Reasons to invest money:
- Silver is a precious metal that is used and valued like silver. Because the Silver offer cannot be simply printed or increased with a simple computer entry, it retains its purchasing power over time. Expanding the supply of silver is a methodical and enduring process that requires significant human effort, investment, exploration, discovery, production, transportation, and storage of a physical item. The precious metal element of an investment is very attractive when other currencies lose their purchasing power.
- Silver has unique characteristics which are almost invaluable for commercial use. Money is used and consumed by all modern societies. It is used in medical supplies, photography, computer chips, and an increasingly important aspect of our lives. Since most products such as a computer require a very small amount of metal in the finished product, metal users will pay almost any price for silver when there is a potential shortage. With large emerging countries such as China and India with billions of new consumers, business demand for silver is yet another extremely bullish factor to consider.
- Another key reason for investing in silver is the recognition of “paper money” and its negative impact on the price of real money. Paper money is a paper contract representing money that is not necessarily backed by real physical silver bullion. For example:
- Financial institutions currently sell silver certificates for pooled money accounts. We understand that these pooled account certificates can be far superior to real money available anywhere in the world. Any short position held by institutions is potentially a huge drag on the price of silver in the free market.
- Futures markets are another example of a paper contract representing physical money. It is believed that there are more short positions in the silver futures markets than can be physically delivered if necessary. This unnatural condition can be another inhibitor of price appreciation.
- In the silver price peaks exceptionally as in the 1970s, when silver went from less than two dollars to more than fifty dollars. This is an aggressive appreciation of about 2700%. We believe that we are currently in similar market conditions and that we could potentially have a repeat of this significant growth.
Reasons to invest in gold:
- According to the World Gold Council, members of the Central Bank Gold Accord have sold 297 tons of gold so far during this deal year. This suggests that the full quota of 500 tonnes will not be distributed to the markets this year. Less supply usually means a higher price.

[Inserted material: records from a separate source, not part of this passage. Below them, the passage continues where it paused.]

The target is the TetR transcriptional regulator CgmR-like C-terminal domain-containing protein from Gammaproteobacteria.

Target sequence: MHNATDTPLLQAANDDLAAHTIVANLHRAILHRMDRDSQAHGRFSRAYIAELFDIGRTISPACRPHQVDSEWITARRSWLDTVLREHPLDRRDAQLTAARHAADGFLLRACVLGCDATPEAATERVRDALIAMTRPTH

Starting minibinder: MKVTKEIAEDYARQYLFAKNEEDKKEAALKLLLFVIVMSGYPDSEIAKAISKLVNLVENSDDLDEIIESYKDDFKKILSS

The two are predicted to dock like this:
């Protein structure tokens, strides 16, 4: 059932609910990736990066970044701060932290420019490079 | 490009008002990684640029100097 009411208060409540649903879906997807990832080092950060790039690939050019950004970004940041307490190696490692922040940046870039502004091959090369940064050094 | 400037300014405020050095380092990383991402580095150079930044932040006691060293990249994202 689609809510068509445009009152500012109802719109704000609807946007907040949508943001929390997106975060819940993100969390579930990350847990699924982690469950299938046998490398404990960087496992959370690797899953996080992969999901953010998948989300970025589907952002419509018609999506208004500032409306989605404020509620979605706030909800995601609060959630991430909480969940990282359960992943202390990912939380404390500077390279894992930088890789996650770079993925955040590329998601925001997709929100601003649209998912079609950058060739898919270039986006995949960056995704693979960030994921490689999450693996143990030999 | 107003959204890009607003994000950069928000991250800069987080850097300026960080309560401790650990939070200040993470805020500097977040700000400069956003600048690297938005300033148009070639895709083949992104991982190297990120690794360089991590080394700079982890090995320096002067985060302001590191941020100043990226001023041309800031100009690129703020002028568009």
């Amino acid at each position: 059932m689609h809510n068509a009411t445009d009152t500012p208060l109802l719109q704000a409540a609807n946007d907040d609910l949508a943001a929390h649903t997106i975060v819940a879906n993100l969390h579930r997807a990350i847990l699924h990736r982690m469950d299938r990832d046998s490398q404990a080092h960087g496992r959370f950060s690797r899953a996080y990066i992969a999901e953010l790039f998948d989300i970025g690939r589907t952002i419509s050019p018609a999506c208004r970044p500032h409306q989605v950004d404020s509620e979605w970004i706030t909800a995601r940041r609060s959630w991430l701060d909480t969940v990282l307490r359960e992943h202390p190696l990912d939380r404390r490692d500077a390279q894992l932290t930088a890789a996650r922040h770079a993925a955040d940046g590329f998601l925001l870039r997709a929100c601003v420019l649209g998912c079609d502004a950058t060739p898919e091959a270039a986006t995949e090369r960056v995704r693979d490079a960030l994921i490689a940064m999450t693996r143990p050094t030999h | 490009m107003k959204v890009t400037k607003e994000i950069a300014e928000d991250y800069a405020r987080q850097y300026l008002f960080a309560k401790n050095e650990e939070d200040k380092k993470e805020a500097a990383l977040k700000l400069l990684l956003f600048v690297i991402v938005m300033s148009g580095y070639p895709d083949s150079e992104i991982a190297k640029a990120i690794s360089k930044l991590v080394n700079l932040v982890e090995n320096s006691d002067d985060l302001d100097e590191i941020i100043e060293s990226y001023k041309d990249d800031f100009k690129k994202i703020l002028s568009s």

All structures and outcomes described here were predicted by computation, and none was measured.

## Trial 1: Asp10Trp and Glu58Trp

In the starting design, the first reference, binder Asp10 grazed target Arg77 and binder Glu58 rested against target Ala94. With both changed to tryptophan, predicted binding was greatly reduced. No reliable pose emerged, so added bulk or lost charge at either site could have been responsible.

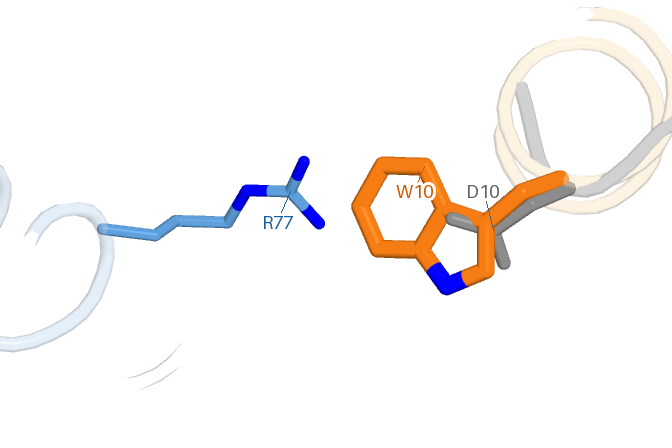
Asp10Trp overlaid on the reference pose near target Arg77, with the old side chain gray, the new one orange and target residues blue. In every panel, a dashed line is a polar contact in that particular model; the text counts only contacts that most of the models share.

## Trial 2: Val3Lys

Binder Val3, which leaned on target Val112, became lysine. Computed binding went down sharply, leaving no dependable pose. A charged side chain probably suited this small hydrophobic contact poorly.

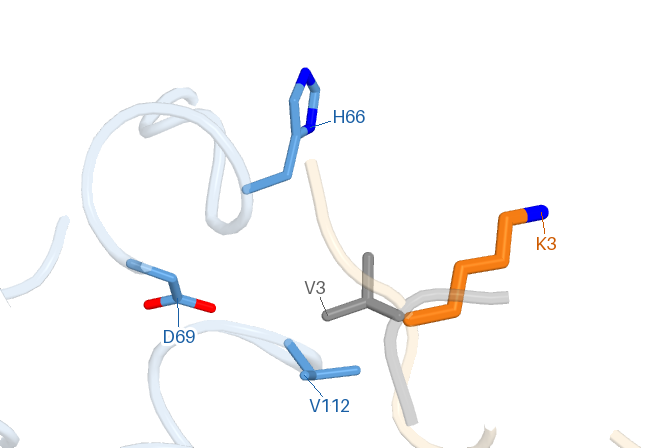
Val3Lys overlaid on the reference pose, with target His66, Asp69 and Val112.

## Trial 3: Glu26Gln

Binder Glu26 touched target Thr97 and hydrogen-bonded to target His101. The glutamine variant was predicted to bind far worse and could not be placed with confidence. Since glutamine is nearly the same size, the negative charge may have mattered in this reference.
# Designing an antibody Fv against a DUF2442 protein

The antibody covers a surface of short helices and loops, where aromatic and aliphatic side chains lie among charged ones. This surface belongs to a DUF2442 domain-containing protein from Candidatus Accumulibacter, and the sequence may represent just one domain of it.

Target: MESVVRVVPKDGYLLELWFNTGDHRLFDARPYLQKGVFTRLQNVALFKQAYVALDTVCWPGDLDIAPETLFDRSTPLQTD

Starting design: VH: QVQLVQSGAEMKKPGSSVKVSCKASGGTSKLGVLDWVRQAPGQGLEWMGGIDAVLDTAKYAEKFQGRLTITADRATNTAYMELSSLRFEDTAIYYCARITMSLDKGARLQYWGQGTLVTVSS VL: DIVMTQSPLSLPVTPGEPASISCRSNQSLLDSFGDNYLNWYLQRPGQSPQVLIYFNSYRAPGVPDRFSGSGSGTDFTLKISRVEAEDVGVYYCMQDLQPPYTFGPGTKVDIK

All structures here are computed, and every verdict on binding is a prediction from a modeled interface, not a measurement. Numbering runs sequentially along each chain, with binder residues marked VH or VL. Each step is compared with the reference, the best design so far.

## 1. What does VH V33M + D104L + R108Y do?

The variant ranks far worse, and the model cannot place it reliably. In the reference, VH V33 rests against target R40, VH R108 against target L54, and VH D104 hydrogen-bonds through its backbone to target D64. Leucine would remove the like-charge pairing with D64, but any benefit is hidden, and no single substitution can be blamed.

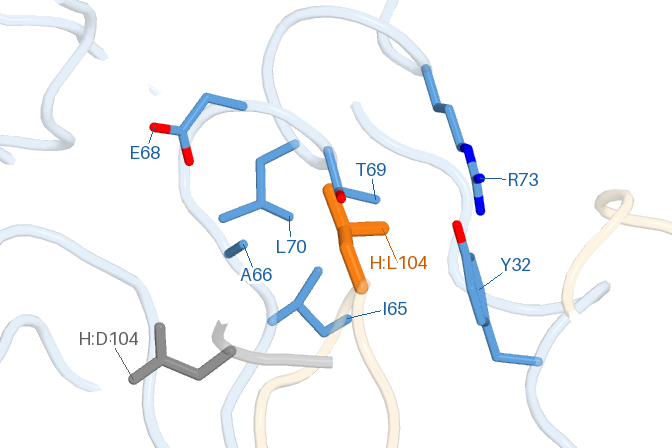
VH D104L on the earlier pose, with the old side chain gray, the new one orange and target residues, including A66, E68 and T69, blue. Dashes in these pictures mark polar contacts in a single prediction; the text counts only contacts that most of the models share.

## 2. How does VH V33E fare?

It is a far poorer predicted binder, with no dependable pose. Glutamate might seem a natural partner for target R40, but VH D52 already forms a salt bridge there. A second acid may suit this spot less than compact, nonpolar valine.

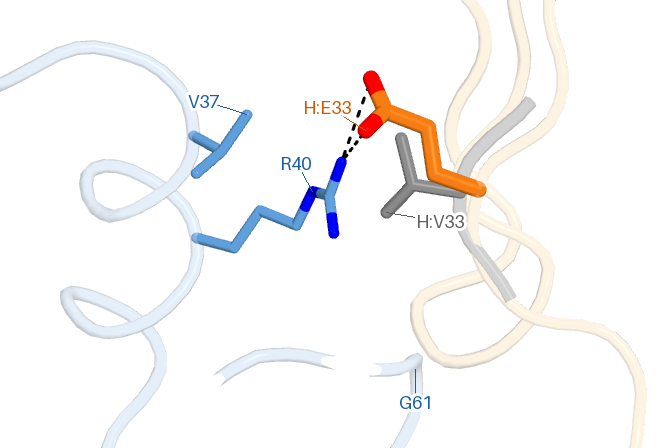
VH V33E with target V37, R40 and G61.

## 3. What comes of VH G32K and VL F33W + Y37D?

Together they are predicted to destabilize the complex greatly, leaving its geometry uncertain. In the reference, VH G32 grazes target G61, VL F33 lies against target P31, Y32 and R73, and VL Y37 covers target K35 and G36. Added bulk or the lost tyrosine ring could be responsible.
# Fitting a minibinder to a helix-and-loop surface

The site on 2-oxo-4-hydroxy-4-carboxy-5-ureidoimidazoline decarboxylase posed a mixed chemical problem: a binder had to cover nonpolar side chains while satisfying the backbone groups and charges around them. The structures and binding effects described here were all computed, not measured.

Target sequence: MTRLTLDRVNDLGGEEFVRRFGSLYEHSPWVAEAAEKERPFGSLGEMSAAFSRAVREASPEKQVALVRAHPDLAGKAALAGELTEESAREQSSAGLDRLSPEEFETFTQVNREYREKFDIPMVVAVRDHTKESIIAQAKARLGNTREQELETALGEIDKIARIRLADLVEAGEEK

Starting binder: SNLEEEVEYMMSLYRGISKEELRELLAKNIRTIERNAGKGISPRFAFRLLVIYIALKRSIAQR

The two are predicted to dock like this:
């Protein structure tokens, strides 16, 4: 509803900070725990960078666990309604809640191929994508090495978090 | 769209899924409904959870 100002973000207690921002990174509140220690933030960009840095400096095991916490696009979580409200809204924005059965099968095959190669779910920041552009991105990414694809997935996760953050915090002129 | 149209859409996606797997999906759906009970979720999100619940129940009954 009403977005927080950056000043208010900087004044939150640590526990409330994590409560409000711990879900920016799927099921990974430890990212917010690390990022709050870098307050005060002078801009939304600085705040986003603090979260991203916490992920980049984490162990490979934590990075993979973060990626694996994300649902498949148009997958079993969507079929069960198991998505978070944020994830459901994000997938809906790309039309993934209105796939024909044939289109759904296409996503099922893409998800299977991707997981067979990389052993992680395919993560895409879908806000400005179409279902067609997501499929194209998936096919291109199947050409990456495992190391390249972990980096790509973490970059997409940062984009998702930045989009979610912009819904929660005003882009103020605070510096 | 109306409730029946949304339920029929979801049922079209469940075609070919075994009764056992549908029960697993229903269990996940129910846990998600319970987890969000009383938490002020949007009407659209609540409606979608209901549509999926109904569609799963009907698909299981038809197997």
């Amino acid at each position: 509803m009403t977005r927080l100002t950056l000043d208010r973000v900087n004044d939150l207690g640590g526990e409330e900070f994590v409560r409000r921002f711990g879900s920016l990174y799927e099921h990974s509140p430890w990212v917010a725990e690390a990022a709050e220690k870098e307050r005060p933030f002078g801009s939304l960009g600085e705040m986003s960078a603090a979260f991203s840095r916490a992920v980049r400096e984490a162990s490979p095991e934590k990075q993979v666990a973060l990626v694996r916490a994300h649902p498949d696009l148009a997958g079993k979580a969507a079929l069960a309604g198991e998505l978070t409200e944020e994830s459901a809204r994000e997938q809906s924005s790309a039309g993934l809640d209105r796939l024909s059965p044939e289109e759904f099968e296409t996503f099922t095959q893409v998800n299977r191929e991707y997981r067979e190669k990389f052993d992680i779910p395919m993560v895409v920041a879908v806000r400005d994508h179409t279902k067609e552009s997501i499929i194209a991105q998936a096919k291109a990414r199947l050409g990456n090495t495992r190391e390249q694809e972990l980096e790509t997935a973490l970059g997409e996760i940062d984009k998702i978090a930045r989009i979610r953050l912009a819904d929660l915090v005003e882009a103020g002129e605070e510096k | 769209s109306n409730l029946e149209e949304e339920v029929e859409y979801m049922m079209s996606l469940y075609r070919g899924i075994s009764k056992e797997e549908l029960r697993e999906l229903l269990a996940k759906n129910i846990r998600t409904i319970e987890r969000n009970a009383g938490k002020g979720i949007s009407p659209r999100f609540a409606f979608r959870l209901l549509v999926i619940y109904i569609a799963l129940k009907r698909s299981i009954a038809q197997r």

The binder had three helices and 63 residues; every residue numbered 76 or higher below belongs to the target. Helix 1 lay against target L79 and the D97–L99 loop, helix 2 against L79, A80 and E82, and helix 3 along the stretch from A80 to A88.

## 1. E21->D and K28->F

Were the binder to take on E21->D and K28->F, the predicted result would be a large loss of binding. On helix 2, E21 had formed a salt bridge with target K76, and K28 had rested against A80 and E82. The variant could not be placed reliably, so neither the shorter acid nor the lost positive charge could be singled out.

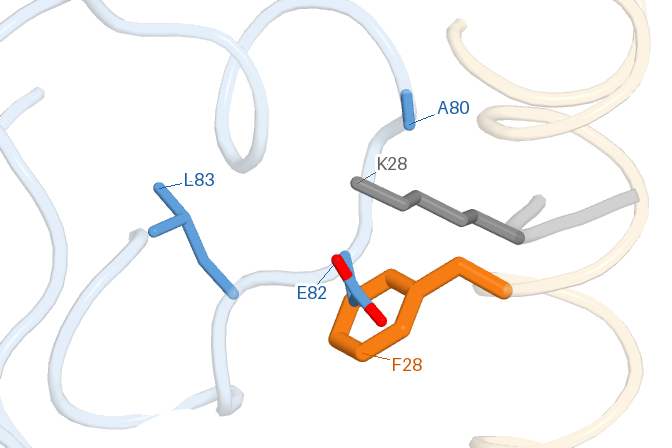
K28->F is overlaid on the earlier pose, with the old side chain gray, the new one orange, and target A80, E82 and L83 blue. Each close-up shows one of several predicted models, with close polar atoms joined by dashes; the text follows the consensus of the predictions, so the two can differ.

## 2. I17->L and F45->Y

- The production of the world’s gold mines remains stable. The sharp increases in the price of gold observed in recent years have not stimulated a significant increase in global gold production. In fact, production could well decline slightly over the next few years. Production is already falling off a cliff in South Africa, once the world’s largest producer of gold.
- Demand for jewelry in India, the largest manufacturing market on Earth, is starting to pick up again as emerging markets like China and Vietnam have a big impact as their populations earn more money and therefore buy more gold. .
- SPDR Gold Shares (GLD) formerly known as Street Tracks Gold ETF, whose exchange-traded fund holds physical gold and tracks the metal very closely. As inflation takes off and the value of the dollar drops, gold is expected to rise.